Un tour de table qui a permis de relater plusieurs sujets d'actualité comme l'impact des courses sur la vie économique de Deauville, la charte des droits et des devoirs sur laquelle il travaille, l'ouverture du marché ainsi que le système Trakus.


De gauche à droite : Bernard Glass, Claude Piersanti, Pierre-Yves de la Perrière, Dominique Raffin, Fabien Cailler, Gérard Niort, Emmanuel Roussel, Philippe Augier, Jean Lesbordes, Stéphan Flourent et Dominique Savary.

Tout en rappelant que le champ de courses de Deauville a été créé en 1864, Philippe Augier a souligné l'importance du secteur hippique pour sa ville.
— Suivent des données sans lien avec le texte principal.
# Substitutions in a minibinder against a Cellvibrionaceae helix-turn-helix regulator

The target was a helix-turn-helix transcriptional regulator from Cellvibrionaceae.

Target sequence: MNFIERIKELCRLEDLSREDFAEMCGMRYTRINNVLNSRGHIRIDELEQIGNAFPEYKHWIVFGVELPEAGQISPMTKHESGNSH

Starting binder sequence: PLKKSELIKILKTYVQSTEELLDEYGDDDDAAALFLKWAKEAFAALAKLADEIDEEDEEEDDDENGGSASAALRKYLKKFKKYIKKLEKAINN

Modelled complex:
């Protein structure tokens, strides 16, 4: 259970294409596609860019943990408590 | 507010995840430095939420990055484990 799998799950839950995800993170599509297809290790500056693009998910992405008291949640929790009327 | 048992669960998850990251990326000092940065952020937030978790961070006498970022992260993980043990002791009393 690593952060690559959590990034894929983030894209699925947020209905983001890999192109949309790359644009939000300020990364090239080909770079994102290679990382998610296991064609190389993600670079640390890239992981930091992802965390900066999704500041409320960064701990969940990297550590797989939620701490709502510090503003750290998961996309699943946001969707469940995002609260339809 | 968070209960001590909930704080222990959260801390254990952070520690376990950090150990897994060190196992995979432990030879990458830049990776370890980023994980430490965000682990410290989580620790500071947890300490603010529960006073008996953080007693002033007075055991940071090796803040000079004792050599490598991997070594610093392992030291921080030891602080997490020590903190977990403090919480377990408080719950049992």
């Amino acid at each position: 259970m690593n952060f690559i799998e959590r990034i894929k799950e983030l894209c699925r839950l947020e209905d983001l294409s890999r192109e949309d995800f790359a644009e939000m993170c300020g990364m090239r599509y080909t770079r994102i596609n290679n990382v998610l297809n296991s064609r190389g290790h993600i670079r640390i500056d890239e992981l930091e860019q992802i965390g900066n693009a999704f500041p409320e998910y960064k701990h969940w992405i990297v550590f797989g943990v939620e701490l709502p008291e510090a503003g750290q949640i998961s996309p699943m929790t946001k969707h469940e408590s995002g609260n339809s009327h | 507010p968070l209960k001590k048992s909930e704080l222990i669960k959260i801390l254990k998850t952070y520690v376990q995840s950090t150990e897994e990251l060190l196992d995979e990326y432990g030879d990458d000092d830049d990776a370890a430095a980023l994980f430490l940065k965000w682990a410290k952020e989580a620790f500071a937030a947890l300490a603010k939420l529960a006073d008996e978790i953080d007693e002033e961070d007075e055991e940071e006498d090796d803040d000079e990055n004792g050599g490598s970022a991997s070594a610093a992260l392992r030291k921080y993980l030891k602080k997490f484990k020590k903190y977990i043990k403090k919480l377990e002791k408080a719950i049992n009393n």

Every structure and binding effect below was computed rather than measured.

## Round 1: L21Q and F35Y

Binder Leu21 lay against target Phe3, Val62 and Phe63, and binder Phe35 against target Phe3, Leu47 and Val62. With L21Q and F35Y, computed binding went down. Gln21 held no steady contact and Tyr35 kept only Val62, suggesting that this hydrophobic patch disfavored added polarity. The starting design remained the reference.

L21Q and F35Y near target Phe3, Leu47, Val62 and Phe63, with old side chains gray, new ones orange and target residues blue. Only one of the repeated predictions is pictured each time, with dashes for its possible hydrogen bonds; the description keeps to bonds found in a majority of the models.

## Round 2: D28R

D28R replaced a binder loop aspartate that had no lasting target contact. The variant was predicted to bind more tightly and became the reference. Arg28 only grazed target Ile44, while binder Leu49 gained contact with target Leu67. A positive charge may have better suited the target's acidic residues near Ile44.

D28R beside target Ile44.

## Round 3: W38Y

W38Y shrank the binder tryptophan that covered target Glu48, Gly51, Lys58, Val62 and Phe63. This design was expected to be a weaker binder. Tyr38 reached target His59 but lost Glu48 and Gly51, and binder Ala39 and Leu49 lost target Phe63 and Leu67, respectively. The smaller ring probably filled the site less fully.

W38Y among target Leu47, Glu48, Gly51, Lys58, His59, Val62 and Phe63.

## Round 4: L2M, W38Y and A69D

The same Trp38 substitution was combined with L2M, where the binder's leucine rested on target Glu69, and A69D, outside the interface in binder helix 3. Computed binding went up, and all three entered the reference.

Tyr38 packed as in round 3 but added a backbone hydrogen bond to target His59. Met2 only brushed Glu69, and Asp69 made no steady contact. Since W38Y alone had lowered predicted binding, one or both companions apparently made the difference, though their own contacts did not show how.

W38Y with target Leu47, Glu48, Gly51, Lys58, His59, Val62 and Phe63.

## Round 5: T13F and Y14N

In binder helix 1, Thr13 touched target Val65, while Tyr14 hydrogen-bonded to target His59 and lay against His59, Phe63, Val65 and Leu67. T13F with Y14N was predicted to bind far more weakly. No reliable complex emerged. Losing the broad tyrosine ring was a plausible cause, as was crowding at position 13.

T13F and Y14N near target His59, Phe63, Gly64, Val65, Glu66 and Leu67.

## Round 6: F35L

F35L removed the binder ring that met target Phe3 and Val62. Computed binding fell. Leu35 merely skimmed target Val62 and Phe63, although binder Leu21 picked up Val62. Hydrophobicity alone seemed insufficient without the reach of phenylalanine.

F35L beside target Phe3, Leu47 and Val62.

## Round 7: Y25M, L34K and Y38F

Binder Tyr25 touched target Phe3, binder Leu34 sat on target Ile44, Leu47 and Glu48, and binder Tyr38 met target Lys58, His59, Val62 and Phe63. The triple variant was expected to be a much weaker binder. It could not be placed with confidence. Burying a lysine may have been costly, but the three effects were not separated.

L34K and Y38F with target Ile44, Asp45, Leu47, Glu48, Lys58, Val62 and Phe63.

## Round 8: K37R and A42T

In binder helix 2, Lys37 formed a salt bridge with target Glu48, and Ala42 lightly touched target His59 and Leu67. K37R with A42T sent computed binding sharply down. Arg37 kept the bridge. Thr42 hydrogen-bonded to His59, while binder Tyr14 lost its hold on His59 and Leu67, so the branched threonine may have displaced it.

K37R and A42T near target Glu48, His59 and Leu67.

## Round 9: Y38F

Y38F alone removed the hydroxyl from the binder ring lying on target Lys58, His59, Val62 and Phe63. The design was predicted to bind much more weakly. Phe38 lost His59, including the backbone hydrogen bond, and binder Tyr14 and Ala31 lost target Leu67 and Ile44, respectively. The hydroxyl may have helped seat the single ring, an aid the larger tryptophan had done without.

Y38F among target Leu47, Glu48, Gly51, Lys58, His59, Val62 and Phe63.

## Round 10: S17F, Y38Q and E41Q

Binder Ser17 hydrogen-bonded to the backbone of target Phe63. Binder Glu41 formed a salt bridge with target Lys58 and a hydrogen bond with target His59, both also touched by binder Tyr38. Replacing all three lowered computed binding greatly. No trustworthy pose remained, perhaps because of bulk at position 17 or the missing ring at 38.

Les courses, bien sur sans oublier les ventes de yearlings et le polo.
Rapidement internationalisé, le meeting d'août offre de belles retombées économiques puisque les propriétaires viennent facilement grâce à la vieilligature et l'offre touristique qu'offrent Deauville y compris les grands propriétaires notamment lors des ventes de yearlings.
Pour consolider sa notoriété, l'hippodrome a été rénové en 1995. A la tête d'un syndicat mixte qu'il préside, Philippe Augier a validé les travaux d'un montant de 35 millions de francs, une somme qui à l'époque a été trouvée en 3 mois seulement. Cette rénovation a rimé avec évolution puisqu'un meeting de 3 jours à vu le jour en octobre avant la création de la piste en sable fibré en 2001 et la création d'un nouveau meeting hivernal. 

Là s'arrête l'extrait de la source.